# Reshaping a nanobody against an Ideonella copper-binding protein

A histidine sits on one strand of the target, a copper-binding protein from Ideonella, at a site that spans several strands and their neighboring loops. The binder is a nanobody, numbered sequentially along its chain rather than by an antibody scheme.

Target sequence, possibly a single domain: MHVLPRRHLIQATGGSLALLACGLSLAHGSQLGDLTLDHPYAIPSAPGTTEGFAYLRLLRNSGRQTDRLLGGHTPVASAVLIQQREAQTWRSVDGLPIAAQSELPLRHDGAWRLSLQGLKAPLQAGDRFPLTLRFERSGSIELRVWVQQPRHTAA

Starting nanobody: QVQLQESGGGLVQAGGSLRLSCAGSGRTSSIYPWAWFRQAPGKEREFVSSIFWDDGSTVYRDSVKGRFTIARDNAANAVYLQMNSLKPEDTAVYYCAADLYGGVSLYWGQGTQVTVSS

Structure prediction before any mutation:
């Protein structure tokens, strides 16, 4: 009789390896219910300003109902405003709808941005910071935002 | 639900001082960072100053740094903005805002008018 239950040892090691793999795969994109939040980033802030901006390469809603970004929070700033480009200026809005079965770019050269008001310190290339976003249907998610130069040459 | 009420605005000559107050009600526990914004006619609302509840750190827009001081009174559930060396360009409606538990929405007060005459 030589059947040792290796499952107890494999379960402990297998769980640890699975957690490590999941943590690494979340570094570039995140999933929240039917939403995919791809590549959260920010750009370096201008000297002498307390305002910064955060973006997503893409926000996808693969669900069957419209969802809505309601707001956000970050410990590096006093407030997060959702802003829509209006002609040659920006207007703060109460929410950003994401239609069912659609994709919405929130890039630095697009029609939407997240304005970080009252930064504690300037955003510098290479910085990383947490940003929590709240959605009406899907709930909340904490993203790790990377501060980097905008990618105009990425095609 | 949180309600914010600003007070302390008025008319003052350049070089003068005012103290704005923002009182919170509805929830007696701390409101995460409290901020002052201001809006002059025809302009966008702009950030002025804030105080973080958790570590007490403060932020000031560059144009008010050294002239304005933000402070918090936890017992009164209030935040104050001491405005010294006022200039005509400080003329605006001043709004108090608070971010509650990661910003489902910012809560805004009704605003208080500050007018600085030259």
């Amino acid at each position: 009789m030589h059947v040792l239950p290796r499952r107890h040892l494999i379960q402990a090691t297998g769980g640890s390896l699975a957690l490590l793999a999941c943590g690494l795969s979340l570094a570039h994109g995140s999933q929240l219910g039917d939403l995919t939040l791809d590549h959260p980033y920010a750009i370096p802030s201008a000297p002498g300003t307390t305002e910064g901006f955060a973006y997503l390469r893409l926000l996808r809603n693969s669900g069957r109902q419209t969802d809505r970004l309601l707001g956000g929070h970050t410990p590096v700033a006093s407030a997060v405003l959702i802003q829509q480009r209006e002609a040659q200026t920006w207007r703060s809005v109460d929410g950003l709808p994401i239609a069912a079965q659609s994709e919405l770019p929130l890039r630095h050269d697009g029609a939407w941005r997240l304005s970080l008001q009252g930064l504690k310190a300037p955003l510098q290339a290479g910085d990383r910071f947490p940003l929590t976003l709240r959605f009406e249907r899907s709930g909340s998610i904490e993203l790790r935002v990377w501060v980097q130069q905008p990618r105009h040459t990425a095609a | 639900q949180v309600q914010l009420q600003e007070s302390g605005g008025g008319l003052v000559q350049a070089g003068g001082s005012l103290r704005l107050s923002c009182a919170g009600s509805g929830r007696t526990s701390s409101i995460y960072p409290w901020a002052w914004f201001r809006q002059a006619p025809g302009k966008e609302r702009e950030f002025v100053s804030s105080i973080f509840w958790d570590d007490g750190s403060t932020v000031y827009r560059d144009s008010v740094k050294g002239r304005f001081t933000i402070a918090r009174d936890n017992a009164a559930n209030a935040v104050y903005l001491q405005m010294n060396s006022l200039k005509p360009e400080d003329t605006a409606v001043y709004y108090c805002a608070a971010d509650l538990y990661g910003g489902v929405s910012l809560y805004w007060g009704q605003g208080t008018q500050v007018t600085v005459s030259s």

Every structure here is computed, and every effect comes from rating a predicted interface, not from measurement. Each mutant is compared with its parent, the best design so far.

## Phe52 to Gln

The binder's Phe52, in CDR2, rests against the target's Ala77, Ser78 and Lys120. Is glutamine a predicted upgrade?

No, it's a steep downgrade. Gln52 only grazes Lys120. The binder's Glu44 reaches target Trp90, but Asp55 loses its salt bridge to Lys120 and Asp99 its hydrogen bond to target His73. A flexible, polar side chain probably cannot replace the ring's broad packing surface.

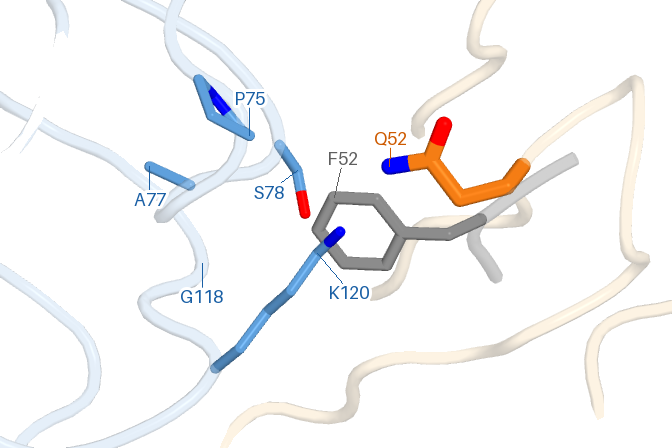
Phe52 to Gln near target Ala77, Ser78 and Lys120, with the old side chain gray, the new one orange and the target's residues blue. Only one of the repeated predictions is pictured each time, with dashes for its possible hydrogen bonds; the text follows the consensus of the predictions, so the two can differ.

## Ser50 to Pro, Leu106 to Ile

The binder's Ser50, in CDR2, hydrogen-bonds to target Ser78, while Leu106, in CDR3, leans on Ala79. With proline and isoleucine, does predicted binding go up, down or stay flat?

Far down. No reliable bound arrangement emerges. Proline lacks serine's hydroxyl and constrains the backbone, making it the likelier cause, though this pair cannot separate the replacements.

→ WHAT THE EXERCISE ASKS
From the data above, return every line from the line that has "Target sequence, possibly" up to and including the line that has "Structure prediction before", exactly.

→ RESPONSE
Target sequence, possibly a single domain: MHVLPRRHLIQATGGSLALLACGLSLAHGSQLGDLTLDHPYAIPSAPGTTEGFAYLRLLRNSGRQTDRLLGGHTPVASAVLIQQREAQTWRSVDGLPIAAQSELPLRHDGAWRLSLQGLKAPLQAGDRFPLTLRFERSGSIELRVWVQQPRHTAA

Starting nanobody: QVQLQESGGGLVQAGGSLRLSCAGSGRTSSIYPWAWFRQAPGKEREFVSSIFWDDGSTVYRDSVKGRFTIARDNAANAVYLQMNSLKPEDTAVYYCAADLYGGVSLYWGQGTQVTVSS

Structure prediction before any mutation:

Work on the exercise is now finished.